Please see the attachment.

Author Response File: Author Response.pdf

Reviewer 2 Report

Minor Comments. 

Page 1, lines 5-6 and 19-28.

The way how the abstract is written makes impression that the Hemophilia Treatment Centers deal with only abnormalities due to development of anti-FVIII antibodies in humans. In particular, such is immediately felt upon the reading of the title and abstract. I suggest modifying the abstract (or/and title) to achieve a balance between the center naming and first part of the abstract text which are the most discrepant.  

 

Page 2, line 55.

It is recommended to state why the development of anti-FVIII non-neutralizing antibodies is harmful for hemostasis. In particular, upon the binding, the plasma clearance of such complexes is likely faster that decreases the efficacy of FVIII replacement therapy. Respective reference(s) should be provided.

 

Page 2-3, lines 99-100

“In the course of HIPS study”. There is no need in the word “study”, as it was already meant under HIPS.

 

Page 3, line 130

Is should be spelled out the abbreviation of “CMV pp65” and explained why it was chosen as a model antigen. 

 

Page 5, line 176.

Please correct the formatting (left margin).

 

Page 6, line 194-195.

Amounts of the stimulation compounds should be provided. In particular, such is important for CMV pp65 mimicking stimulation by FVIII in real experiments.

 

Page 6, line 223.

(i) Please provide a short description of oligo primers (gene specificity) used for qPCR (is it TaqMan FAM probes?). Not all readers understand this. (ii) Please spell out the genes IFN-γ, GUSB and YWAHZ (products) names and briefly explain why two latter ones were used.

 

Major Comment.

Through the whole paper, it is assumed that if an operator is successful in mastering the assay with the model antigen CMV pp65, instead FVIII, the assay will work in his/her hands. However, such assumption may be incorrect as FVIII is a “tricky” protein. Therefore, I believe that the training protocol should be validated by inclusion of the arm with FVIII antigen. If it is demonstrated that the FVIII-specific assay performs equally with CMV ppp65-specific assay in hands of several (5-7) operators, then such approach will be considered validated, and the protocol would be justified. However, if the authors already performed such validation in their previous work, this needs to be clearly stated (in Introduction) and mentioned in Discussion.

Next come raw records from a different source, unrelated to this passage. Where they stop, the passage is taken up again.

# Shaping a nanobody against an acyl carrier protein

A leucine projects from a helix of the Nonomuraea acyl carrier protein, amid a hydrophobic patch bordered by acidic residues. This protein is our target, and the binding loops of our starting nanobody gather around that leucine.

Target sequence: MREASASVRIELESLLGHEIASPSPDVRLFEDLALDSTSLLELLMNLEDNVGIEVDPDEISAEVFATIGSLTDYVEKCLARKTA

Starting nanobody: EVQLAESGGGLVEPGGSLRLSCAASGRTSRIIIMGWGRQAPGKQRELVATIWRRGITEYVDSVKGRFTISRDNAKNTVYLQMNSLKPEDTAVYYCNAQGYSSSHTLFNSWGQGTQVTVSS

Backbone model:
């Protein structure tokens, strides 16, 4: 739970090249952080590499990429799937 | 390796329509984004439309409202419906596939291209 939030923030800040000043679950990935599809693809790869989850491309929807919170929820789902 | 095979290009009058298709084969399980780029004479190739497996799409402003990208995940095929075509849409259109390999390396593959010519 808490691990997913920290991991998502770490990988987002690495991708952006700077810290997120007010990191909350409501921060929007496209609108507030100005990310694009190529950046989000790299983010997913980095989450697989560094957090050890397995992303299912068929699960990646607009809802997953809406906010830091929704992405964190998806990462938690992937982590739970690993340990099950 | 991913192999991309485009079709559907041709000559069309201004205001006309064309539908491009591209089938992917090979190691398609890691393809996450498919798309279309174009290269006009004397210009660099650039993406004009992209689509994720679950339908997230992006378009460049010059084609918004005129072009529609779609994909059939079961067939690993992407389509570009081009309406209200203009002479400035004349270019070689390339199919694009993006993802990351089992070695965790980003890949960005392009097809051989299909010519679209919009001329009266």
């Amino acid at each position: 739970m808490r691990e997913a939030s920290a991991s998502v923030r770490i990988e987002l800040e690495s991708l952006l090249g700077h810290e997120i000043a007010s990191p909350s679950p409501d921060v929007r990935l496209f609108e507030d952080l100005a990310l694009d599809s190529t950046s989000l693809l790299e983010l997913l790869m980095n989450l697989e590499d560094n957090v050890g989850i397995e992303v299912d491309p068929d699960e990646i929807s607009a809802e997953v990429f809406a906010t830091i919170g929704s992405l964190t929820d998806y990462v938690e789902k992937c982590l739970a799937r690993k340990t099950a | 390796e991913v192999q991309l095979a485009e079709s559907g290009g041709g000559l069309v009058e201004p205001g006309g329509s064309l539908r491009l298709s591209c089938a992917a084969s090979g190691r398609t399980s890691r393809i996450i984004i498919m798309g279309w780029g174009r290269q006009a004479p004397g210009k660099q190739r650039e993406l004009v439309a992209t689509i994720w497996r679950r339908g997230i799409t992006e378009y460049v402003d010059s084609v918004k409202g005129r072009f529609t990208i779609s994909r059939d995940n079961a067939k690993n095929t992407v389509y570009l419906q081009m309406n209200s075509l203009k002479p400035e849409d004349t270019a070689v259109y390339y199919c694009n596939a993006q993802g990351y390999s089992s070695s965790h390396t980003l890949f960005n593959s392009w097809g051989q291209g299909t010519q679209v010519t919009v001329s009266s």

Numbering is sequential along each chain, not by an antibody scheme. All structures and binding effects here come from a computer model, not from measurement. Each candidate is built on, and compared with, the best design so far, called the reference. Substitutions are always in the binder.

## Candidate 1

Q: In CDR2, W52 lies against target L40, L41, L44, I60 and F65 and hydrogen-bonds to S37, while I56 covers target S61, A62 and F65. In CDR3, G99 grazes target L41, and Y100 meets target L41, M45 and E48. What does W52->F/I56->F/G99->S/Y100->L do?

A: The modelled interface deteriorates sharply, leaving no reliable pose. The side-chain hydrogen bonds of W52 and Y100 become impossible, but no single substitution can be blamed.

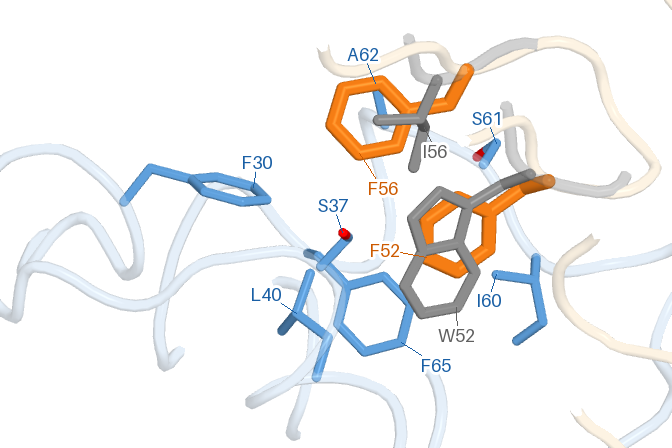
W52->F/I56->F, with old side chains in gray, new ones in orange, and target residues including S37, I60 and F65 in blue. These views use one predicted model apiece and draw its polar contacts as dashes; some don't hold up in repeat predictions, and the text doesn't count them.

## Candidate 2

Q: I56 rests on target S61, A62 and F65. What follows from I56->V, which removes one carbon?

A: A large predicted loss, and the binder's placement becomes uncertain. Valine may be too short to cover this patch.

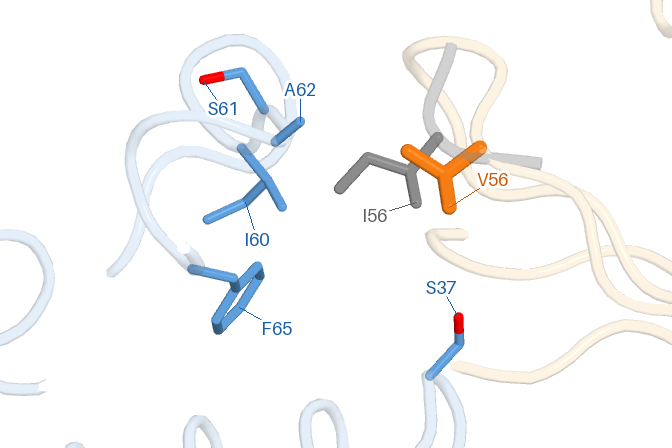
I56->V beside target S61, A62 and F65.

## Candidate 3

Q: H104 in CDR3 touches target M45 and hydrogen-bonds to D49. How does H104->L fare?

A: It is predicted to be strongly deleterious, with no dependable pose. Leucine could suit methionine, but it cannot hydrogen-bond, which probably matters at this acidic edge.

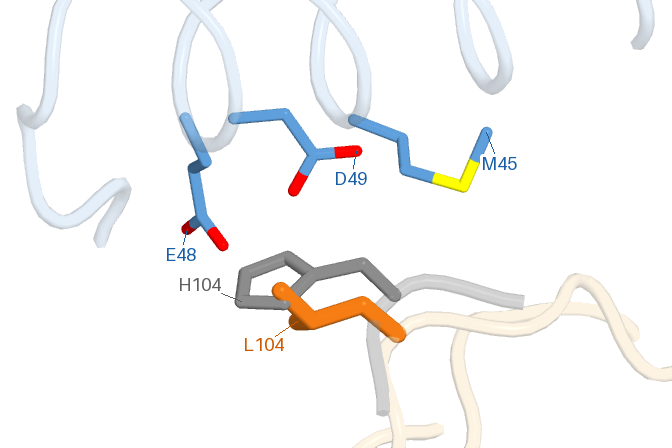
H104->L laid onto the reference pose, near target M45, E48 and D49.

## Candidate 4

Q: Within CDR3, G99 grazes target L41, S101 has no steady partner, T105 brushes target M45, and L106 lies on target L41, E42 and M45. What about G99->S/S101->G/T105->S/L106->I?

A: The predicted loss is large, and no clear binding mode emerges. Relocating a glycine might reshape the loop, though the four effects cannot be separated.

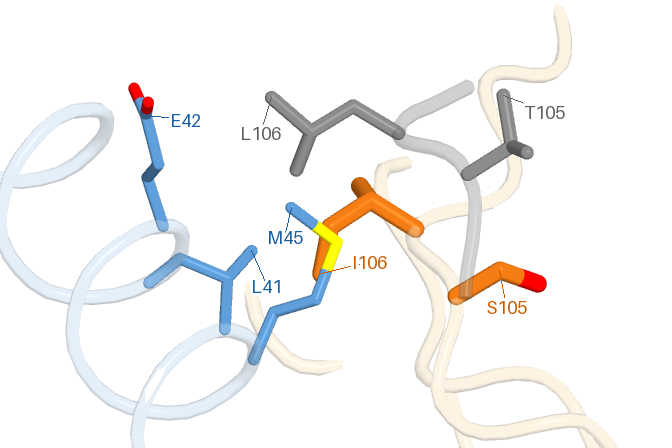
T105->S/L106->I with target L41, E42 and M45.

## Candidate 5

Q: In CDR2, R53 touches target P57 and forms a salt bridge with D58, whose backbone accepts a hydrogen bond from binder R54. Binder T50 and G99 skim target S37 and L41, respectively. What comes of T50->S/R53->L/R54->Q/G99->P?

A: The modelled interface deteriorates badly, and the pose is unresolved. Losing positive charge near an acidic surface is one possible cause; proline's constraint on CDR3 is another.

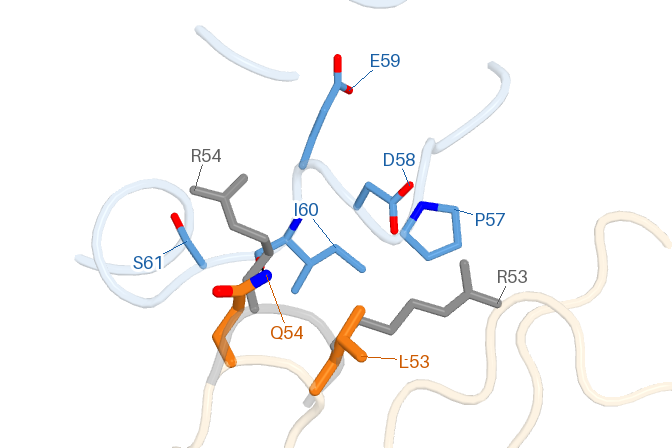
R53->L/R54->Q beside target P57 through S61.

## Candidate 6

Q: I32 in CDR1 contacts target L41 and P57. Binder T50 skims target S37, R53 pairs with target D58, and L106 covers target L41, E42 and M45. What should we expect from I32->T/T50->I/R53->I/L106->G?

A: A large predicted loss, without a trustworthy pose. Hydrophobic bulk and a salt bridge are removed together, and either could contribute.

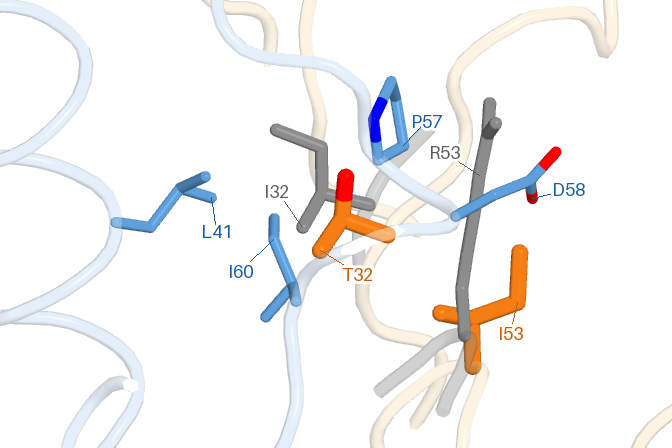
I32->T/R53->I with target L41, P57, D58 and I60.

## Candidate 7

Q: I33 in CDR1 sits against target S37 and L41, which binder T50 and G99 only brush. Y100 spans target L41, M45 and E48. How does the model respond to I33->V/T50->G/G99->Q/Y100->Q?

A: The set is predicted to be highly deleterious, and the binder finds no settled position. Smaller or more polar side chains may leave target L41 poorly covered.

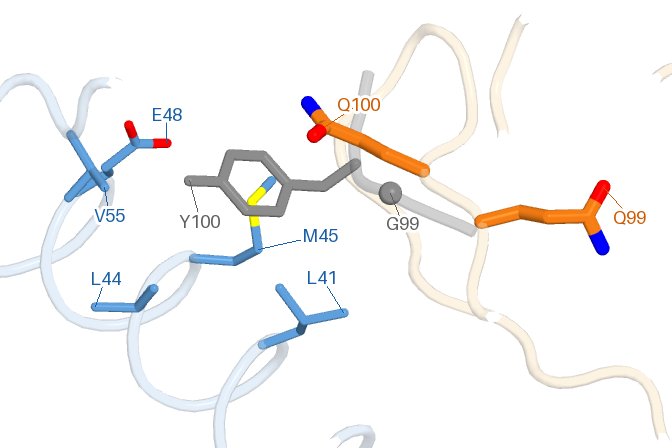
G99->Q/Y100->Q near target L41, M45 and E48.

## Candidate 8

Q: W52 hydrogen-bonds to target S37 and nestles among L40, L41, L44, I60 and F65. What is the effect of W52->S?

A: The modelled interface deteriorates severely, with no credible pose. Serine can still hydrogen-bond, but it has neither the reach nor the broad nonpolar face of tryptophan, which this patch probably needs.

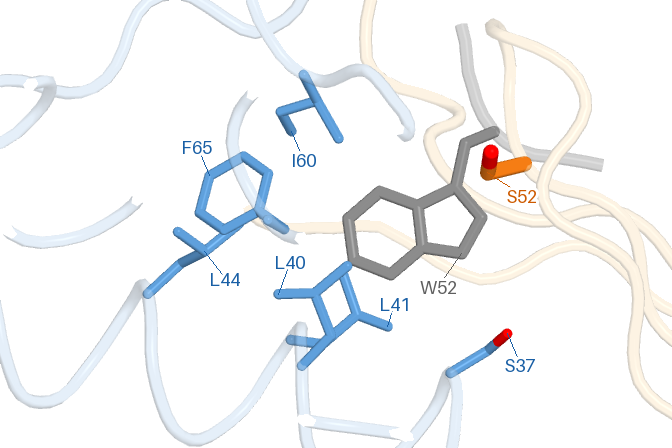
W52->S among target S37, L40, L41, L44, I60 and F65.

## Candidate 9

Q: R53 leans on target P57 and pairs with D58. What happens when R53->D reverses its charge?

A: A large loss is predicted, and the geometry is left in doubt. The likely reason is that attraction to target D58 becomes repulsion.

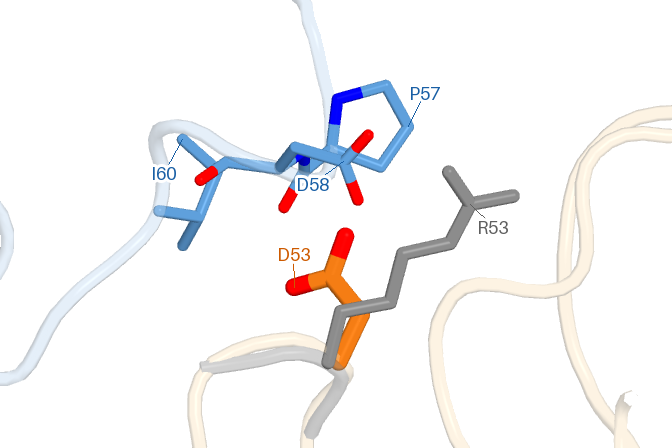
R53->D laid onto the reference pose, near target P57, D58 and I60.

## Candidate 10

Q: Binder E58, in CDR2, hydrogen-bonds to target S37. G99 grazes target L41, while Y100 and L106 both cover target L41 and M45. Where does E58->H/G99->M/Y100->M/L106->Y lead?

In any case, this matter should be substantially discussed in the Discussion (page 11).

Author Response

see attachment

Author Response File: Author Response.pdf

Reviewer 3 Report

The authors describe a training and qualification programme for 39 operators from 15 clinical sites to enable PBMC isolation and gene expression studies to be performed from a variety of geographical locations. This is important as standardization and validation of testing at different locations allow for recruitment of higher numbers of patients, important in rare diseases such as haemophilia. A particular strength of the study is the emphasis on small volume samples of importance in studies involving very young children. The manuscript is well-written with detailed technical descriptions and references. I have 2 minor comments for the authors to address:

1. Following the initial qualification, will there be regular quality assessments and at what intervals?

2. Are there plans to expand the number of reference laboratories and qualified centres beyond Europe and North America so that additional information from different ethnic groups are captured?

Author Response

see attachment

Author Response File: Author Response.pdf

Round 2

Reviewer 2 Report

Thank you for addressing my previous comments and explanations.